Coulson, an expert in modeling sea level change and crustal deformation associated with melting ice sheets and glaciers, was visiting family in the U.K. when the data sets hit her inbox. She immediately recognized the potential, she said.
Coulson quickly collected three decades worth of the best observations she could find on ice height change within the Greenland Ice Sheet as well as reconstructions of glacier height change across the Canadian Arctic and Iceland. She combined these different data sets to create predictions for the region from 1993 to 2019, which she then compared with the new satellite data. The fit was perfect: a one-to-one match that showed with more than 99.9 percent confidence that the pattern of sea level change revealed by the satellites is a fingerprint of the melting ice sheet.
“I was completely amazed. There it was — a sea level fingerprint, proof of their existence,” Coulson said. “This was a really, really exciting moment for all of us. There are very few moments in science which provide such simple, remarkable clarity on complex Earth processes.”
“This work, led so remarkably by Sophie, is one of the highlights of my career, a bookend to all the theoretical and computational work we’ve built with a community of international colleagues,” added Mitrovica, whose group was the first to present models and predictions of what sea level fingerprints should look like.
In scientific research it usually takes years to develop results and then draft a paper, but here the researchers were able to act quickly. In total, the process took only a few months from when they saw the satellite data to when they submitted the piece.

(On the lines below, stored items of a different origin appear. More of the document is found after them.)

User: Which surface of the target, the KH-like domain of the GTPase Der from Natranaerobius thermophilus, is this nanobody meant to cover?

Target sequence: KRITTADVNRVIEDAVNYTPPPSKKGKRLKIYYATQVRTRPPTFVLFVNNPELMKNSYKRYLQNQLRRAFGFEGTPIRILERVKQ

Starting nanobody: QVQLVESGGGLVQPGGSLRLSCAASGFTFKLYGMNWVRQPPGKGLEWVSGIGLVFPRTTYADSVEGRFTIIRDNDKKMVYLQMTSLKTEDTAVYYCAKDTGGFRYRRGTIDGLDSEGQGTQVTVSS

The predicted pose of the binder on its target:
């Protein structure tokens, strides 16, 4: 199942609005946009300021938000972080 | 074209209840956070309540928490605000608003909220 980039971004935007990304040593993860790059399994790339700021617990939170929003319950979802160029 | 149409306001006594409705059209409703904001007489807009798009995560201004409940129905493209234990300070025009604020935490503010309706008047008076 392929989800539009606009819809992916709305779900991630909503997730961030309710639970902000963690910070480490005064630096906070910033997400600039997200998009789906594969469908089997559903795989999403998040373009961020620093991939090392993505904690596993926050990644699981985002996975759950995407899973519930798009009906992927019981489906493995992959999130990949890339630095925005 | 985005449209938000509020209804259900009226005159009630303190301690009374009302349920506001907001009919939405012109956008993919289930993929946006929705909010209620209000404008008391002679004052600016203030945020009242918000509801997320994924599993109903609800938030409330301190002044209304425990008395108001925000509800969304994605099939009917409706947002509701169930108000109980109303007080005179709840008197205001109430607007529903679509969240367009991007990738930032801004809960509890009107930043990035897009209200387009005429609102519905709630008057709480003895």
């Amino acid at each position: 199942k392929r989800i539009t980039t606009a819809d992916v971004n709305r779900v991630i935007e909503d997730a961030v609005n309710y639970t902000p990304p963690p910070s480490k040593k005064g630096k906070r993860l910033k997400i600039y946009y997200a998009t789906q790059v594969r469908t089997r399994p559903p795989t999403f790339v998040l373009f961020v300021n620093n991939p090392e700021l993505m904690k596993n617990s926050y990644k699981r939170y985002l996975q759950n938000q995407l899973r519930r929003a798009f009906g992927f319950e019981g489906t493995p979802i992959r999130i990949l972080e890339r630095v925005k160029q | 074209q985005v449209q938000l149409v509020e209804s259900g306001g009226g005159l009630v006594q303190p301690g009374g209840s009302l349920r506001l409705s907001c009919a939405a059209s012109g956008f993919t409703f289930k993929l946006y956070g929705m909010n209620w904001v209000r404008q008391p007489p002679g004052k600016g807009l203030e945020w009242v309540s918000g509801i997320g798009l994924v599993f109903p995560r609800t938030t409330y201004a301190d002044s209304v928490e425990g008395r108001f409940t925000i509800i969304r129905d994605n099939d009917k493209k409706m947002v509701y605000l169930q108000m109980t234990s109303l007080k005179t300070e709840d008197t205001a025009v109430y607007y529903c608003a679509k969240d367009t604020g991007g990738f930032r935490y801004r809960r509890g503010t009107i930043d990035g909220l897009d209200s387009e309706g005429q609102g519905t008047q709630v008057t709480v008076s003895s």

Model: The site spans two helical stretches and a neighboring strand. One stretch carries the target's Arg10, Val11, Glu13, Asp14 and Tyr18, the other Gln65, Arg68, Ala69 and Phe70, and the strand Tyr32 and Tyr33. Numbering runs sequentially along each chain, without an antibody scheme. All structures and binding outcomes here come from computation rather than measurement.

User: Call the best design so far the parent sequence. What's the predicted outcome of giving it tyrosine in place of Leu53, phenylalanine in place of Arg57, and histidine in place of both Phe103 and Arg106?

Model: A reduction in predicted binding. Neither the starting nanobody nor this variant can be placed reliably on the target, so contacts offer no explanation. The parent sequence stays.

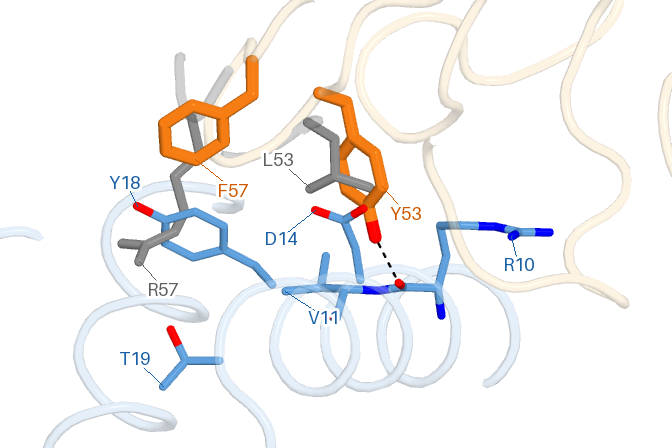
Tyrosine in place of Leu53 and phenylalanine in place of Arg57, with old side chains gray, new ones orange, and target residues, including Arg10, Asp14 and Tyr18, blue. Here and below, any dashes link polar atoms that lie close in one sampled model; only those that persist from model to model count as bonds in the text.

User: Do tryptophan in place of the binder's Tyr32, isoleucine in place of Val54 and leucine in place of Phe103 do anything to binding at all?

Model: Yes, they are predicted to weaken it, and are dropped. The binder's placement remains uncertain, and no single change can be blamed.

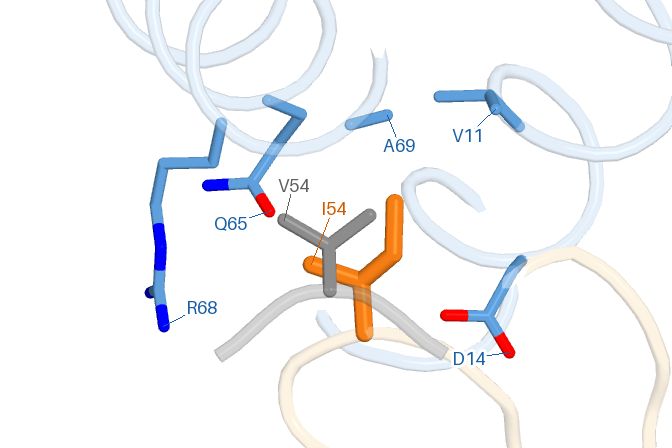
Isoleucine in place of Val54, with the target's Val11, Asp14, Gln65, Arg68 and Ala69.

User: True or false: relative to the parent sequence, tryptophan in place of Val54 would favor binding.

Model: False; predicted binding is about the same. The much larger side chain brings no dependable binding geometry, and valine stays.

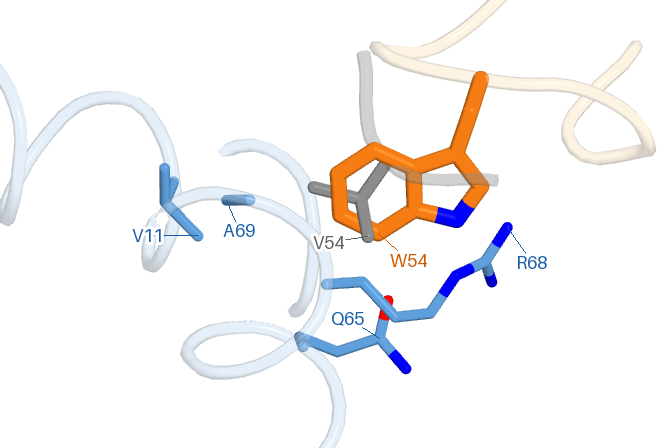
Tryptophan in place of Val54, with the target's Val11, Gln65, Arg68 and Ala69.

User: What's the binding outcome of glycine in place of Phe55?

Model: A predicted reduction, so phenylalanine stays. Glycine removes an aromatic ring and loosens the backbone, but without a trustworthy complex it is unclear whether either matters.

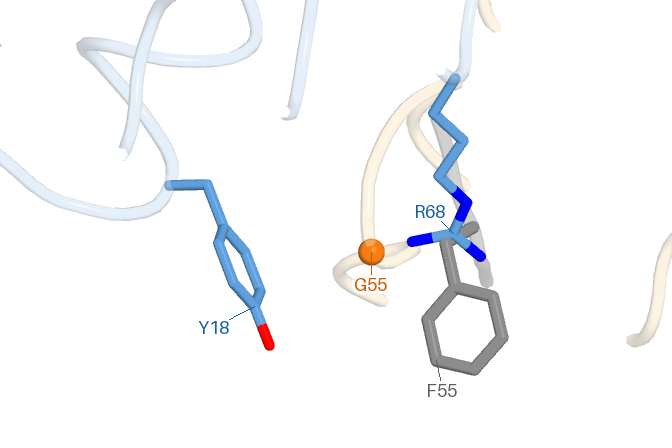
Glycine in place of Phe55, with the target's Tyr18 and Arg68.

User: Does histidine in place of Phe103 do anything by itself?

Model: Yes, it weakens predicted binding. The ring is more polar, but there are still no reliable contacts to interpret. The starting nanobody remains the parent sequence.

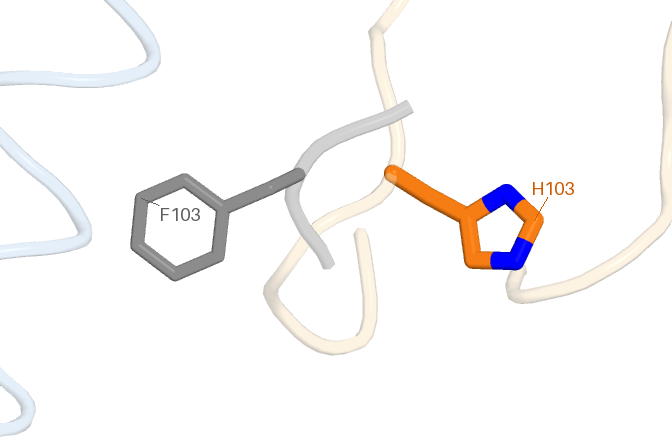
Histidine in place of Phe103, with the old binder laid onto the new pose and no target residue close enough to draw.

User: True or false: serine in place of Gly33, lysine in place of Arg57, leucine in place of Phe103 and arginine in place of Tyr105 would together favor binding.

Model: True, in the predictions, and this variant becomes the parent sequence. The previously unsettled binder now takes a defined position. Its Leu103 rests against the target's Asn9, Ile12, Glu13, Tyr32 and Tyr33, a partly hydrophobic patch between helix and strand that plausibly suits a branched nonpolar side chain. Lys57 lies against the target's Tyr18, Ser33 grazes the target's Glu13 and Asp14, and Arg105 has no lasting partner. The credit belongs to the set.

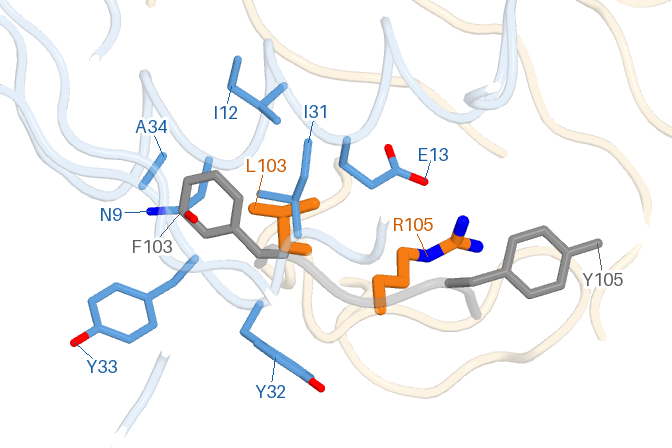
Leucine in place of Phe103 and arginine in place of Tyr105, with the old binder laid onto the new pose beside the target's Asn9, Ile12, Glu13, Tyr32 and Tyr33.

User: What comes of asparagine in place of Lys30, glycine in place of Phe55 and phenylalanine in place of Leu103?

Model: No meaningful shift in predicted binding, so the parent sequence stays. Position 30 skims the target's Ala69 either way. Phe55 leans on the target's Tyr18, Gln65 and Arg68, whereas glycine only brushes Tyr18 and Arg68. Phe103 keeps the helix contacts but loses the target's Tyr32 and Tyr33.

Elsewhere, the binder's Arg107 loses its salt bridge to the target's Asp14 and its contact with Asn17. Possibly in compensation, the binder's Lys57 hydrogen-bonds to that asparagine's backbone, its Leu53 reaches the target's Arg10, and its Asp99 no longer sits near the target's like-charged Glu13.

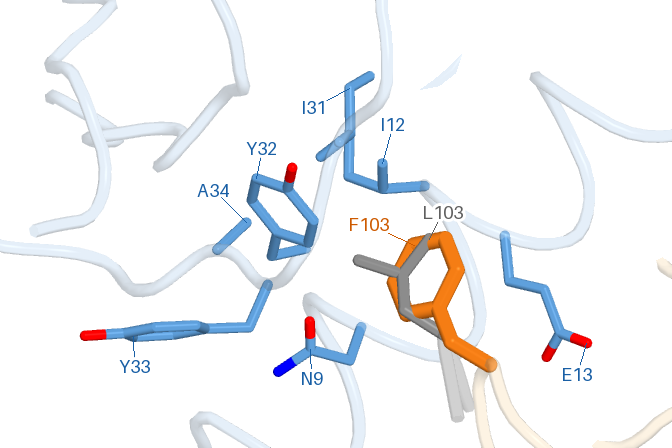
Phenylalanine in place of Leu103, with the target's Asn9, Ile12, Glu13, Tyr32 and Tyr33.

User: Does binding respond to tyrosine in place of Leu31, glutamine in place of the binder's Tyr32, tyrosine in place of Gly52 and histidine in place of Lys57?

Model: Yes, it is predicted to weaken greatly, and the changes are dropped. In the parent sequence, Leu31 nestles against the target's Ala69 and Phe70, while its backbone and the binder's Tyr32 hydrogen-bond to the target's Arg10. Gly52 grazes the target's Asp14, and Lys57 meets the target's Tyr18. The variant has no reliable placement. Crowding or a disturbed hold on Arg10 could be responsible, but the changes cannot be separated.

That’s because much of the theory, technology, and methods had already been well developed and refined since Mitrovica and his team presented their work on sea level fingerprints about 20 years ago — computations that were widely accepted and have been factored into almost all models predicting sea level rise.
Now that the first sea level fingerprint has been detected, the question with the biggest global implications is where it all leads.
“More detections will come,” Mitrovica said. “Soon the full power of fingerprint physics will be available to project sea level changes into the next decade, century, and beyond.”
This work was partially supported by the Star-Friedman Challenge for Promising Scientific Research, the John D. and Catherine T. MacArthur Foundation, and the Los Alamos National Laboratory Director’s Postdoctoral Fellows Program.